Task item: Look through the data and write out every line with the word "helix" in it.

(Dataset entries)
■ ■ ■ ■ ■ ■ ■

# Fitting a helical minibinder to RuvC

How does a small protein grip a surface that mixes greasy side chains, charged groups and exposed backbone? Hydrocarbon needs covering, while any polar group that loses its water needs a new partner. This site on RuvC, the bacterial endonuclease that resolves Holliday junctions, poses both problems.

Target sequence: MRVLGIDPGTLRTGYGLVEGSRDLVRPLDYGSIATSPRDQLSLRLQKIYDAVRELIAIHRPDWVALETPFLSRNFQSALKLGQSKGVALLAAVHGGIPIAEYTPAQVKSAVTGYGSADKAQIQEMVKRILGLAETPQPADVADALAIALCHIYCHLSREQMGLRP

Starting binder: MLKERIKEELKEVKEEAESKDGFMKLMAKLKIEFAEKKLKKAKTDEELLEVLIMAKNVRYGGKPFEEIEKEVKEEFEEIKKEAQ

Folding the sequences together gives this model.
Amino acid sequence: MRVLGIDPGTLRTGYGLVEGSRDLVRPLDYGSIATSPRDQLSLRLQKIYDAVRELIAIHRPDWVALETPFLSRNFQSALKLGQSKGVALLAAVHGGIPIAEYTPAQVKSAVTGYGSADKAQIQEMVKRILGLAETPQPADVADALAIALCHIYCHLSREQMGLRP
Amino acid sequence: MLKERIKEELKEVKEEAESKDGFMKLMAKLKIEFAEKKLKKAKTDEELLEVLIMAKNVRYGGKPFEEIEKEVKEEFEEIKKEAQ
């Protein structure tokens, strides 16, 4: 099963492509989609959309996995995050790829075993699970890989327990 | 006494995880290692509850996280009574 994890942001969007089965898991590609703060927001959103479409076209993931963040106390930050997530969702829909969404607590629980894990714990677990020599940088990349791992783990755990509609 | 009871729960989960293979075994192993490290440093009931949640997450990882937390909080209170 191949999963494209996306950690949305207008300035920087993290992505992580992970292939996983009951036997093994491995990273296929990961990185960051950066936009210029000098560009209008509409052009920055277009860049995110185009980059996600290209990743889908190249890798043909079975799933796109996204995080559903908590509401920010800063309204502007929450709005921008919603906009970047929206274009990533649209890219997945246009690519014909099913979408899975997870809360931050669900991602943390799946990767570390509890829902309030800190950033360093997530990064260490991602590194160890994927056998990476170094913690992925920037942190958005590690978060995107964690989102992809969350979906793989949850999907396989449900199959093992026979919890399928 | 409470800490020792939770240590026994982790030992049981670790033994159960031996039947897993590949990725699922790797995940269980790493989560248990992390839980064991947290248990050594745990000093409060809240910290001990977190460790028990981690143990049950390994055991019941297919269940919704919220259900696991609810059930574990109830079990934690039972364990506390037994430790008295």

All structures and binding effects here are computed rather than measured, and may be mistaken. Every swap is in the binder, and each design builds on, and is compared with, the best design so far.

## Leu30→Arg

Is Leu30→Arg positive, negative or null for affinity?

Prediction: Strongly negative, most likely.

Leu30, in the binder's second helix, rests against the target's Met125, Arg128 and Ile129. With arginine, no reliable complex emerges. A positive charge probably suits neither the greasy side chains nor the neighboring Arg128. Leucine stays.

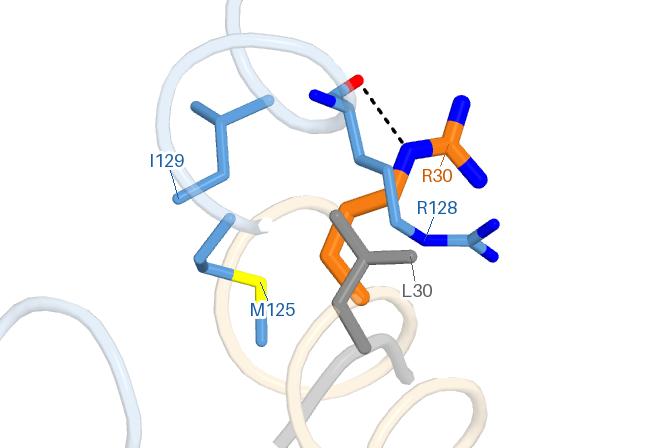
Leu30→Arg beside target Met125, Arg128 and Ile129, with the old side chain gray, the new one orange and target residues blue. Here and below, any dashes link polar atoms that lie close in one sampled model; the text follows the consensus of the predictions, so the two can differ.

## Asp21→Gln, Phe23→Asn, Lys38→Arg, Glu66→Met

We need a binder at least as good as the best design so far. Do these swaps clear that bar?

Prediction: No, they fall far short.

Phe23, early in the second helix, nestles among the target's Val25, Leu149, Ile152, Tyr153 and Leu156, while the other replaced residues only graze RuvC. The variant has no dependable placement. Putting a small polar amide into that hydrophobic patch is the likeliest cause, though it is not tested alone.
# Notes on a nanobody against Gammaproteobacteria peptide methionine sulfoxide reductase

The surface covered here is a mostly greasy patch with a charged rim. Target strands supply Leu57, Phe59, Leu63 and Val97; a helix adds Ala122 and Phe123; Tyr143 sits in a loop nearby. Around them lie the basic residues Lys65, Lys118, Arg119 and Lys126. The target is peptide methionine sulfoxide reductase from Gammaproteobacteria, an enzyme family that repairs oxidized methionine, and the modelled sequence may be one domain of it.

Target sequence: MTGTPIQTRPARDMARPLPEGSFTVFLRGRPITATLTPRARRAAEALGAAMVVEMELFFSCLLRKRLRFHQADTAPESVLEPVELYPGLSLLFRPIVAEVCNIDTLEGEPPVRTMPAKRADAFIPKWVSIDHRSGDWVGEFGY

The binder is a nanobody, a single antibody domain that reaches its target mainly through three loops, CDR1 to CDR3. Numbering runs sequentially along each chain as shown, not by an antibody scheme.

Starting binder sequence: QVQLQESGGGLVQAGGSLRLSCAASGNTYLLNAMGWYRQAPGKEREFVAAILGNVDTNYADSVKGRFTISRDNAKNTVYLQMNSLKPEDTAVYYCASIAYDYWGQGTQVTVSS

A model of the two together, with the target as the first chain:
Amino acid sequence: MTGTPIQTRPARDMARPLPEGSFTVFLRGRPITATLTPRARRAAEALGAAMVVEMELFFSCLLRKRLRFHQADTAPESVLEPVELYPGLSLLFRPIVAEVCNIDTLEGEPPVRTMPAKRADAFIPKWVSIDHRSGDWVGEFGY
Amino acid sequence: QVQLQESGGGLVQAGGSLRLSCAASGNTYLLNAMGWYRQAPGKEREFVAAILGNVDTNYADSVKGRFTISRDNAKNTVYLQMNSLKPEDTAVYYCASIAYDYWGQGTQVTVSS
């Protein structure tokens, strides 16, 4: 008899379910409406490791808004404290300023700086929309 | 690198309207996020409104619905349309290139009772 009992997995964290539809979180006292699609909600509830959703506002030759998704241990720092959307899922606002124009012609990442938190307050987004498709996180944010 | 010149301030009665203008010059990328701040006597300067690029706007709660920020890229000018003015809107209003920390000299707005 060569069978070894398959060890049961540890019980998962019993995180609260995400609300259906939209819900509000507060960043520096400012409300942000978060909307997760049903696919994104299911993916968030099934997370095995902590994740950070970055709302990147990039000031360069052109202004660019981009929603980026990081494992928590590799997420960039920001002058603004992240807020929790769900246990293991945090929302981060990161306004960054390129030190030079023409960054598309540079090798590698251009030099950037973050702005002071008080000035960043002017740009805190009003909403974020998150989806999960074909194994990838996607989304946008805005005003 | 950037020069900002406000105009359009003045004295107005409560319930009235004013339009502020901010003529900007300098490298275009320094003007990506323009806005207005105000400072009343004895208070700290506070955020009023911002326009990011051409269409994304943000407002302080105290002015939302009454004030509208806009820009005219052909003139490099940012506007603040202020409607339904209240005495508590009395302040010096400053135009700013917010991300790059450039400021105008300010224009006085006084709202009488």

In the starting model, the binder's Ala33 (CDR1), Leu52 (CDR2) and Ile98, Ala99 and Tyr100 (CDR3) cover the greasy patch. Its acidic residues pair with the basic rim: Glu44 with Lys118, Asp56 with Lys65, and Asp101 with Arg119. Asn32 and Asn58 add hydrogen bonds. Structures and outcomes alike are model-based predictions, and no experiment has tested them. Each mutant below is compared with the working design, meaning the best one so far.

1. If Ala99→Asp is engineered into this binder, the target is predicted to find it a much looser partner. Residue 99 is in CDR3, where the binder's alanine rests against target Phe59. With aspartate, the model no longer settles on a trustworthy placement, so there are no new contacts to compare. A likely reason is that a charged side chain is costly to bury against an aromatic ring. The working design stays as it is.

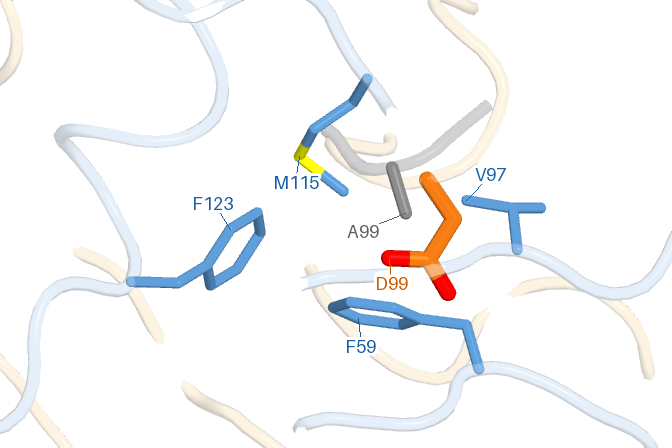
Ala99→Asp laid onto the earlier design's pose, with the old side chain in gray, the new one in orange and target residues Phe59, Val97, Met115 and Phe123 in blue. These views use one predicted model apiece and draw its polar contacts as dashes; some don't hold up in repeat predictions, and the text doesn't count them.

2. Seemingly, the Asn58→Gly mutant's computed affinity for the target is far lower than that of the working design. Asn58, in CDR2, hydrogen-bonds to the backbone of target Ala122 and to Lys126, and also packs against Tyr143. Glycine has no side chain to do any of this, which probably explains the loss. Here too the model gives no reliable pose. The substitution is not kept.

■ ■ ■ ■ ■ ■ ■

Response to the task:
Leu30, in the binder's second helix, rests against the target's Met125, Arg128 and Ile129. With arginine, no reliable complex emerges. A positive charge probably suits neither the greasy side chains nor the neighboring Arg128. Leucine stays.
Phe23, early in the second helix, nestles among the target's Val25, Leu149, Ile152, Tyr153 and Leu156, while the other replaced residues only graze RuvC. The variant has no dependable placement. Putting a small polar amide into that hydrophobic patch is the likeliest cause, though it is not tested alone.
The surface covered here is a mostly greasy patch with a charged rim. Target strands supply Leu57, Phe59, Leu63 and Val97; a helix adds Ala122 and Phe123; Tyr143 sits in a loop nearby. Around them lie the basic residues Lys65, Lys118, Arg119 and Lys126. The target is peptide methionine sulfoxide reductase from Gammaproteobacteria, an enzyme family that repairs oxidized methionine, and the modelled sequence may be one domain of it.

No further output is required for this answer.